Es ist kostbar, dass wir Menschen mit dieser Gabe haben.
Ich bin mit so einem Menschen verheiratet und kann nur sagen: Es ist bewegend zu sehen, wie sie von der Not anderer erfasst sind. Es beschäftigt sie.
Wenn die Not einer Person wieder aus dem Sinn ist, denken Menschen mit dieser Gabe weiter darüber nach. Sie melden sich bei der Person, fragen sich: „Was können wir machen? Wie kann ich praktisch helfen?“
Wir brauchen solche Menschen.
Wir haben viele Nöte in der Gemeinde, viele alleinerziehende Mütter. Dafür haben wir oft wenig Verständnis, weil wir vielleicht nicht in dieser Lebenssituation sind.
Menschen mit der Gabe der Barmherzigkeit sehen die Not, versetzen sich in die Situation einer alleinerziehenden Mutter und überlegen: „Wie kann ich helfen? Wie kann ich vielleicht Babysitter sein, damit die Schwester auch mal an Gemeindeveranstaltungen teilnehmen kann?“
Wenn du diese Gabe hast, die Gabe der Barmherzigkeit, dann kann ich nur sagen: Es ist eine kostbare Gabe, und wir brauchen sie dringend in der Gemeinde.
Zusammenfassung und Aufruf zum engagierten Dienst
Damit möchte ich die Predigt jetzt noch einmal zusammenfassen. Worum geht es hier eigentlich? Es geht um demütiges Dienen. Es geht darum, dass wir uns ganz dem Herrn zur Verfügung stellen und unsere Gaben einbringen.
Ich mache mir Sorgen über einige, die ein Konsumentenchrist sind.
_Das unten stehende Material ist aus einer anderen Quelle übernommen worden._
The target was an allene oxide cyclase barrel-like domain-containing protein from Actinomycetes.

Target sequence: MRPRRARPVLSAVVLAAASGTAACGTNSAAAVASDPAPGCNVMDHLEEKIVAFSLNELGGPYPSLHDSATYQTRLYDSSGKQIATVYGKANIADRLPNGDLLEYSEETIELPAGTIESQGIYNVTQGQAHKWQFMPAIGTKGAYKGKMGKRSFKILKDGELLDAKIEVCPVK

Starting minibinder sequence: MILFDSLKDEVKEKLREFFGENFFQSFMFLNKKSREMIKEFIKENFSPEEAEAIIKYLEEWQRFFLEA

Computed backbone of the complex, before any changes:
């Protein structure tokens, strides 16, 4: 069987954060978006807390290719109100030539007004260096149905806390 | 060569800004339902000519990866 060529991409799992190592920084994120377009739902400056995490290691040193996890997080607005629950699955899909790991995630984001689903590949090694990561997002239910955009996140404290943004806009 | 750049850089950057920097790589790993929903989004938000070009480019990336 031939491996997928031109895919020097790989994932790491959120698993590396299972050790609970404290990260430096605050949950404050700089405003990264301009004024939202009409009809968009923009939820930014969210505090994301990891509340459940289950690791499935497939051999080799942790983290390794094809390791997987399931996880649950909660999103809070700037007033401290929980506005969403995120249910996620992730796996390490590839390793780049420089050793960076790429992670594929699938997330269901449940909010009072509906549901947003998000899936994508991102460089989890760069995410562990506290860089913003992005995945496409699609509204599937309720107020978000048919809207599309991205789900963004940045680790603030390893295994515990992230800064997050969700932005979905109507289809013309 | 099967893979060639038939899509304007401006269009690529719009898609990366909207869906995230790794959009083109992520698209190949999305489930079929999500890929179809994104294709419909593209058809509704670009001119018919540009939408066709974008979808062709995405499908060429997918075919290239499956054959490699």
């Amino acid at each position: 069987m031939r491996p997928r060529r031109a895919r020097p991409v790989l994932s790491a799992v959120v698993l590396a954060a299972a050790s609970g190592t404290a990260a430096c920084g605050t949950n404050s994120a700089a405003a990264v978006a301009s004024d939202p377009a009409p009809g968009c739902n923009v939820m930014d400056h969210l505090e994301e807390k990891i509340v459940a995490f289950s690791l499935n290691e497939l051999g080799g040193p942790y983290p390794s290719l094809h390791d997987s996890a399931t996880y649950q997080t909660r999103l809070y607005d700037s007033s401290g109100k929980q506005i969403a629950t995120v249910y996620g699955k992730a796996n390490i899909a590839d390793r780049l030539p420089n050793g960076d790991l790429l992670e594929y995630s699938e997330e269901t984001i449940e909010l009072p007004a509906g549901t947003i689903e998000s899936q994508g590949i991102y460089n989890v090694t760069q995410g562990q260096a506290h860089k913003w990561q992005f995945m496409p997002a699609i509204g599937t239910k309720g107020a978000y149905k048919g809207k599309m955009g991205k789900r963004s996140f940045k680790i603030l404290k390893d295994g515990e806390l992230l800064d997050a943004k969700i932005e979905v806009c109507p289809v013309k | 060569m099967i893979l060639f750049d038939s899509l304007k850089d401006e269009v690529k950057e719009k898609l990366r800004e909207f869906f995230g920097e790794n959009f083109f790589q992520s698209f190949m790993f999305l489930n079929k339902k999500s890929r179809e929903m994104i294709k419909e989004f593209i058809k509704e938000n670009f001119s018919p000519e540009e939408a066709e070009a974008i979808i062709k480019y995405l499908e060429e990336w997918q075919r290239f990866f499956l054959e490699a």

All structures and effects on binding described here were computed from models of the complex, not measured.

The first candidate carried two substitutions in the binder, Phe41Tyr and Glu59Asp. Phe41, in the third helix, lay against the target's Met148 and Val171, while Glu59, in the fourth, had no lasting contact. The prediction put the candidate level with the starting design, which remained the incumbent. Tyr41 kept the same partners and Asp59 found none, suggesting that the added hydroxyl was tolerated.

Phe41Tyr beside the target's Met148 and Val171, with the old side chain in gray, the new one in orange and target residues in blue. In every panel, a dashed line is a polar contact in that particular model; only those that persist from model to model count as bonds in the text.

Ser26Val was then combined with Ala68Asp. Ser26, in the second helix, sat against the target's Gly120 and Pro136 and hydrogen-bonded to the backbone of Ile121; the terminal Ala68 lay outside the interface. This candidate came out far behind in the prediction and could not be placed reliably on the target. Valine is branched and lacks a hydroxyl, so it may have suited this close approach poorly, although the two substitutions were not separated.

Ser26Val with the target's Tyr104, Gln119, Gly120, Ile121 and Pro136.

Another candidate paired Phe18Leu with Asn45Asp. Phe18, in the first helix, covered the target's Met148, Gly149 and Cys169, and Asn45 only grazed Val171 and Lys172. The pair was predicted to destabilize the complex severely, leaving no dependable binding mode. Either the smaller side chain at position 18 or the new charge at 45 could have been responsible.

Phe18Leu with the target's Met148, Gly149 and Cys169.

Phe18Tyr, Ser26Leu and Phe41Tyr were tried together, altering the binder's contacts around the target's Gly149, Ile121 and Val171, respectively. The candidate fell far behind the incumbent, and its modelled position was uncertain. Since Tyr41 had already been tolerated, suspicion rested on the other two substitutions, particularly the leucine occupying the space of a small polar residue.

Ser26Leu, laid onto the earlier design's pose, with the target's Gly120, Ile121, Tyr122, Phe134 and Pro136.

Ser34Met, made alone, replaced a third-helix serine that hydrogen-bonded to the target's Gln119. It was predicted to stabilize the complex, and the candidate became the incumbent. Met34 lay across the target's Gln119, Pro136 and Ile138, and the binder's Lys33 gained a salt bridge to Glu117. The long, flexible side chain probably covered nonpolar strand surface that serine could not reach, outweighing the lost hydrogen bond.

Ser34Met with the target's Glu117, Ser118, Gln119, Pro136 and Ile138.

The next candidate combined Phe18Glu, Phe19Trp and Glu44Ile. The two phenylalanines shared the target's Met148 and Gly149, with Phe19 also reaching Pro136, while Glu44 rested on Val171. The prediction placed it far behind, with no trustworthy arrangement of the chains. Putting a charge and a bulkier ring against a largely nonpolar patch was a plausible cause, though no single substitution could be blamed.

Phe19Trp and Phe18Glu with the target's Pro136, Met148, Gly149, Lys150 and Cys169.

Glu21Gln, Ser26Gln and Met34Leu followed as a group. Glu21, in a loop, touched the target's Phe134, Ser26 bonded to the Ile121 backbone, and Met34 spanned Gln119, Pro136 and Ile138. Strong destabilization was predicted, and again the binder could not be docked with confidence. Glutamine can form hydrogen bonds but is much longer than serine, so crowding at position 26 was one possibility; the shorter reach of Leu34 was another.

Ich bin besorgt über ihren geistlichen Zustand. Dabei spreche ich nicht von Gästen, sondern von Gemeindemitgliedern, die sonntags hierherkommen, den Gottesdienst einfach konsumieren, sich aber nicht daran beteiligen.
Weißt du, dass unser Putzteam letzte Woche sehr aktiv war, damit heute alles sauber ist? Weißt du, dass die Musiker, die heute die Musik gemacht haben, schon um sieben Uhr morgens hier waren, während du wahrscheinlich noch geschlafen hast? Weißt du, dass die Techniker gestern bis ein Uhr nachts hier waren, um die Boxen anzubringen, damit wir heute die Predigt gut verstehen können? Weißt du, dass eine Predigtvorbereitung manchmal 20 bis 30 Stunden Arbeit kostet, du aber hierherkommst, sie in 45 Minuten aufnimmst und dann wieder gehst? Dabei lebst du auf Kosten anderer – auf Dienstkosten anderer. Das ist ein geistliches Problem.
Ich möchte dich herausfordern und ermutigen, heute eine ganz wichtige Entscheidung zu treffen: Sag, dass du nicht länger Konsument sein willst. Herr, ich will, wenn ich verstanden habe, was du für mich getan hast, als Antwort auf deine Rettung mich in das Werk des Herrn hineingeben. Ich will mich investieren. Ich möchte dich bitten, mir zu zeigen, wo ich dienen kann. Aber ich möchte nicht länger ein Konsumentenchrist sein.
Letztendlich geht es darum, einen Lebensstil zu führen, in dem Jesus im Mittelpunkt steht. Genau dieses Lied wollen wir jetzt zum Abschluss singen – als Antwort auf die Predigt, stehend. Es ist unsere Antwort auf das, was der Herr für uns am Kreuz getan hat. Wir sagen ihm noch einmal neu: Jesus, sei du der Mittelpunkt in meinem Leben, und ich möchte mich für dich einsetzen. Lass uns dazu aufstehen und das Lied singen.